[Records from a data collection]
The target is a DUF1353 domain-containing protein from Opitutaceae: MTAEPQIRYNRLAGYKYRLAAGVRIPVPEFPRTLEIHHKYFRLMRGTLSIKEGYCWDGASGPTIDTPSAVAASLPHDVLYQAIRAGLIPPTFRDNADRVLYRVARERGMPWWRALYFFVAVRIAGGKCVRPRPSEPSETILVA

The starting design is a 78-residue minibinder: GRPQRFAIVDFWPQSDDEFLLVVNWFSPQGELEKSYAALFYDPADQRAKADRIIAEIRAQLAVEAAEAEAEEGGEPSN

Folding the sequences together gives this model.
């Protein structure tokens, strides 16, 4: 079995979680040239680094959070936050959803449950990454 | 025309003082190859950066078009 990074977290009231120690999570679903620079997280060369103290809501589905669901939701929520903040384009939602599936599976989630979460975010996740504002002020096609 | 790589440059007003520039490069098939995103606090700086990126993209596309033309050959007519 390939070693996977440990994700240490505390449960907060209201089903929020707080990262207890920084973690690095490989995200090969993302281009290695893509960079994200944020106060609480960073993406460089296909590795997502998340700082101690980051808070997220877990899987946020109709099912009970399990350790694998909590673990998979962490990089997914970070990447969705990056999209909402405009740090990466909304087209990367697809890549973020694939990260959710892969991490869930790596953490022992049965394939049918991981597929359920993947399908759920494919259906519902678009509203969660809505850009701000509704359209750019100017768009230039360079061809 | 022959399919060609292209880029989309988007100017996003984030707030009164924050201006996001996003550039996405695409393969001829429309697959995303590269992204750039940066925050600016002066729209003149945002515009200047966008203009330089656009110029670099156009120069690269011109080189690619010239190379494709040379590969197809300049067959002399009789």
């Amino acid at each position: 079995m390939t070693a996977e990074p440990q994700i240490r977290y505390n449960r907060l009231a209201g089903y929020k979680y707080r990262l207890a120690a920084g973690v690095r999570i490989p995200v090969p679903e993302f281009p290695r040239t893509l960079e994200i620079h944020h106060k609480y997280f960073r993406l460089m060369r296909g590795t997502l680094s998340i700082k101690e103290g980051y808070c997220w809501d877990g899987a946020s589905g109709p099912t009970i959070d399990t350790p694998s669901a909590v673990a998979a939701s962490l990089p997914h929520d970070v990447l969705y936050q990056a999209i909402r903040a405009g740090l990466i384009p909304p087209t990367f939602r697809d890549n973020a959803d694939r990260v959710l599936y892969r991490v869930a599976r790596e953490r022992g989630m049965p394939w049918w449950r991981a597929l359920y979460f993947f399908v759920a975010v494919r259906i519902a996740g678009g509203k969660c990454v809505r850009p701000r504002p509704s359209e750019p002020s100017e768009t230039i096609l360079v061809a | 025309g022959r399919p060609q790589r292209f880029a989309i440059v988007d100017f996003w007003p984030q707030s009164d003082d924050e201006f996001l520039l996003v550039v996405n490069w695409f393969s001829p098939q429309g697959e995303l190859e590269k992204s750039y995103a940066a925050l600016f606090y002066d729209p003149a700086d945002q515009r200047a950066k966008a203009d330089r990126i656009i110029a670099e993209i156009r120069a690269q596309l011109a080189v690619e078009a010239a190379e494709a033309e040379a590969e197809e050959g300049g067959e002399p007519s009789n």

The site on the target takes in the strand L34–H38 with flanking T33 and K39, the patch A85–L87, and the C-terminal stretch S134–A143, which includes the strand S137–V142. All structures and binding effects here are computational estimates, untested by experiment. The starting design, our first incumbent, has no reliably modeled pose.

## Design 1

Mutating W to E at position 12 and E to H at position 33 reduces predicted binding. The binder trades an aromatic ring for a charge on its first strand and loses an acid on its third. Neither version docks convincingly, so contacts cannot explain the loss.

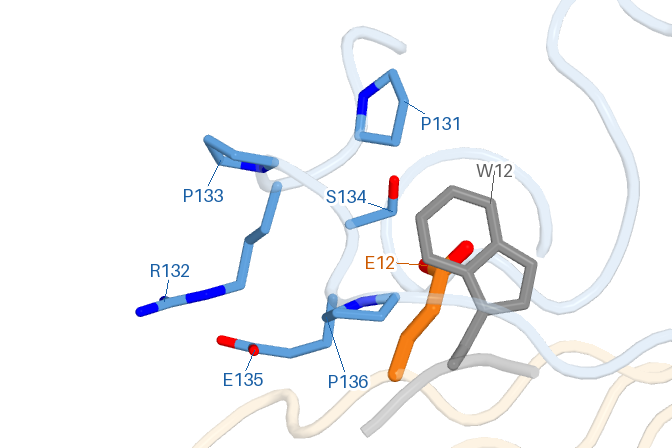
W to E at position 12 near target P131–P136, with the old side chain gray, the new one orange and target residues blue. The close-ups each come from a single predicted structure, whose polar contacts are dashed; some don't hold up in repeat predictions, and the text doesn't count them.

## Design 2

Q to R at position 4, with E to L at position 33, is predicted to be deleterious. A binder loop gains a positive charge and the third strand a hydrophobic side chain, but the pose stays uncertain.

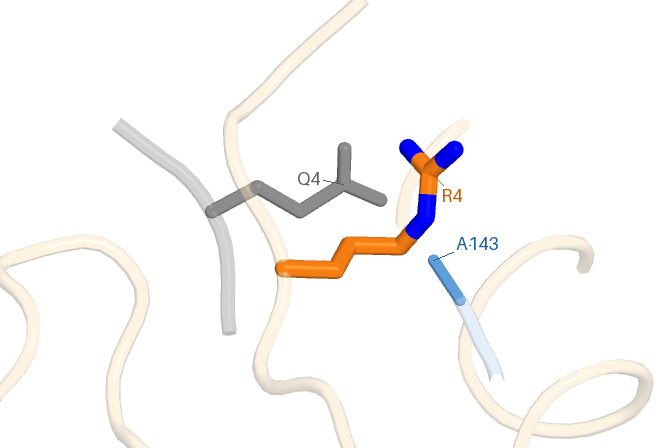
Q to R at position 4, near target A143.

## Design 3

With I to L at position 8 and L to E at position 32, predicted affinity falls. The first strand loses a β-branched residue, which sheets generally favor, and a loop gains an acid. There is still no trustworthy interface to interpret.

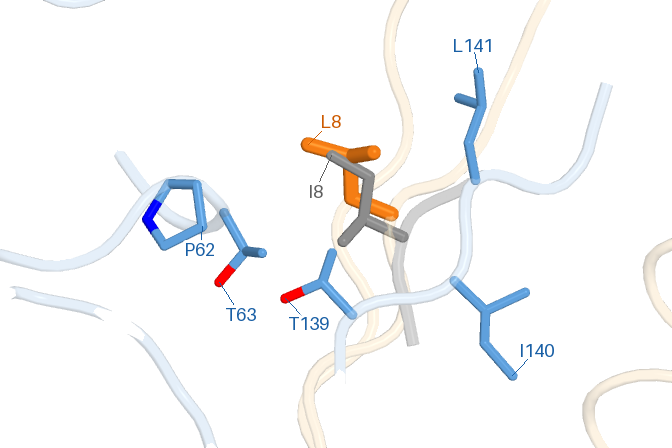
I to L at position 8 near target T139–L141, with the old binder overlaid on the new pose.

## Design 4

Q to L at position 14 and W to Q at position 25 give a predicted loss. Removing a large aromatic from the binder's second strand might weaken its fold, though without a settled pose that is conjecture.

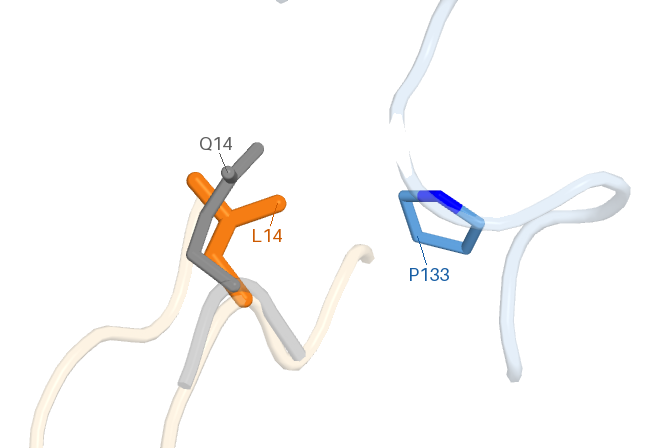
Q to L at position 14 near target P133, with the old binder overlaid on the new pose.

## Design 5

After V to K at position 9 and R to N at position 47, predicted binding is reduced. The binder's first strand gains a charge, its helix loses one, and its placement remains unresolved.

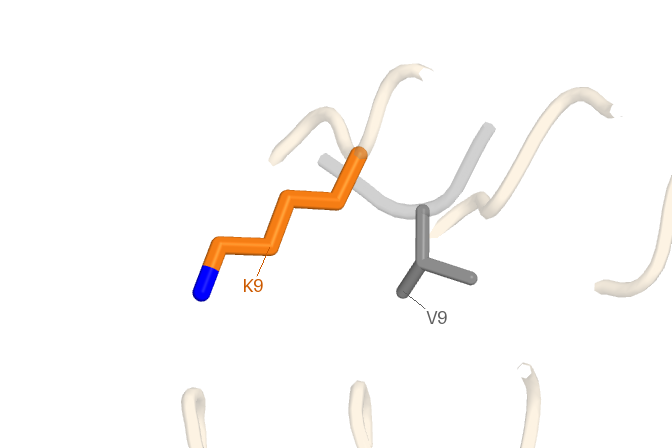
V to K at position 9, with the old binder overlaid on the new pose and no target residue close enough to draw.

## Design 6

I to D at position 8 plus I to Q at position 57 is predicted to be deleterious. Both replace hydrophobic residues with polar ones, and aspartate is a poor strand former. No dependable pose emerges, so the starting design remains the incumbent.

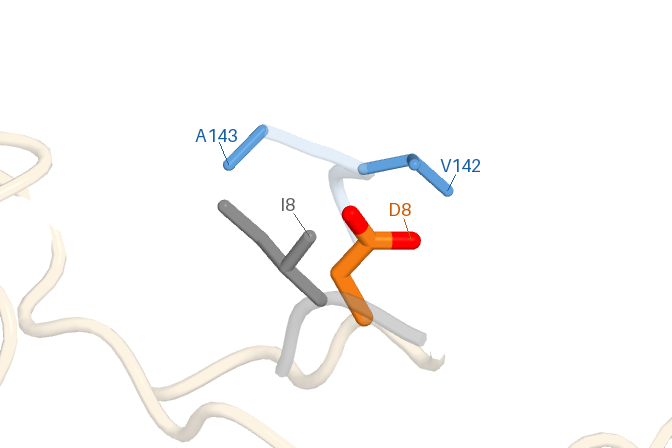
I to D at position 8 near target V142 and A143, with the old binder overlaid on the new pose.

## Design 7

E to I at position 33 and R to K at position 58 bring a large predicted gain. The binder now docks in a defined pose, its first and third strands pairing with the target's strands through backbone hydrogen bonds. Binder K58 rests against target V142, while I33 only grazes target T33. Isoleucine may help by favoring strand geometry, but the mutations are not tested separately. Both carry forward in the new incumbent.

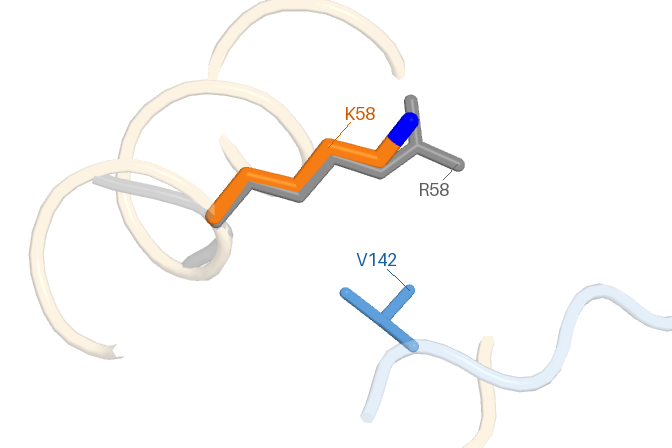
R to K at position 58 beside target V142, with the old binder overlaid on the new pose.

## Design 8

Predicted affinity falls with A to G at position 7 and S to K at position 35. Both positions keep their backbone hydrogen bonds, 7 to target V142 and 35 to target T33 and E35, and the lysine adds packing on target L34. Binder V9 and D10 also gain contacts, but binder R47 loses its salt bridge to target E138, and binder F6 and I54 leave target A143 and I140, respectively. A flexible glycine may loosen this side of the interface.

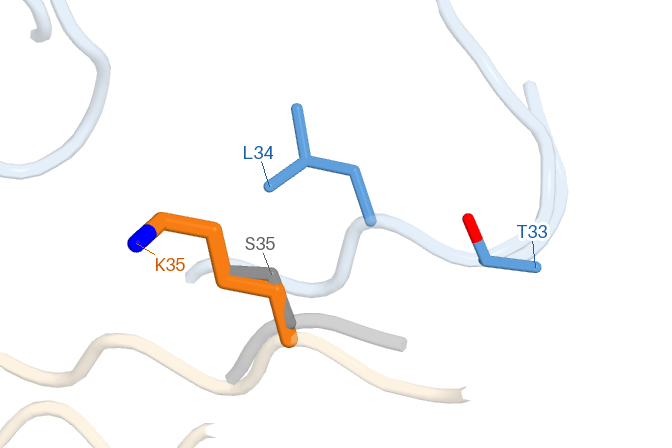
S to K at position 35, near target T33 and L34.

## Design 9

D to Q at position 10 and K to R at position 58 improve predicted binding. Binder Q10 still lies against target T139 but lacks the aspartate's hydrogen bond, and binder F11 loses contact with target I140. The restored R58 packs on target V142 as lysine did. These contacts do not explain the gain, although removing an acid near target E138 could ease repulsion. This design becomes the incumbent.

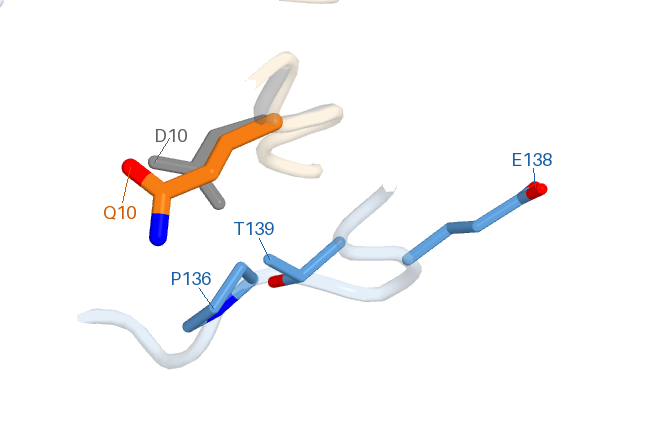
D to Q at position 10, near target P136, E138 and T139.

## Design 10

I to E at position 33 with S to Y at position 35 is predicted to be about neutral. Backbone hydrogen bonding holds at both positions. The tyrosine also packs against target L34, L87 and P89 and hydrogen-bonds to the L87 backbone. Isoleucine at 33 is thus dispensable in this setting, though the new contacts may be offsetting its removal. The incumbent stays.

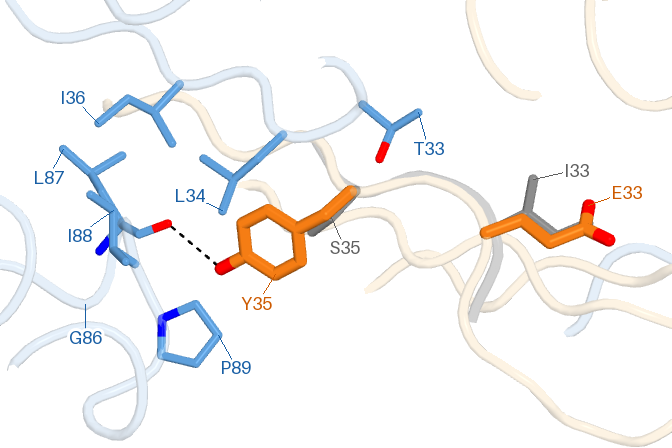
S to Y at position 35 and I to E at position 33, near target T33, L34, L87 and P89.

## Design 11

What you will do:
Set down the lines of the records exactly, from the first one through the line containing "Folding the sequences", and add nothing else.

Exercise output:
The target is a DUF1353 domain-containing protein from Opitutaceae: MTAEPQIRYNRLAGYKYRLAAGVRIPVPEFPRTLEIHHKYFRLMRGTLSIKEGYCWDGASGPTIDTPSAVAASLPHDVLYQAIRAGLIPPTFRDNADRVLYRVARERGMPWWRALYFFVAVRIAGGKCVRPRPSEPSETILVA

The starting design is a 78-residue minibinder: GRPQRFAIVDFWPQSDDEFLLVVNWFSPQGELEKSYAALFYDPADQRAKADRIIAEIRAQLAVEAAEAEAEEGGEPSN

Folding the sequences together gives this model.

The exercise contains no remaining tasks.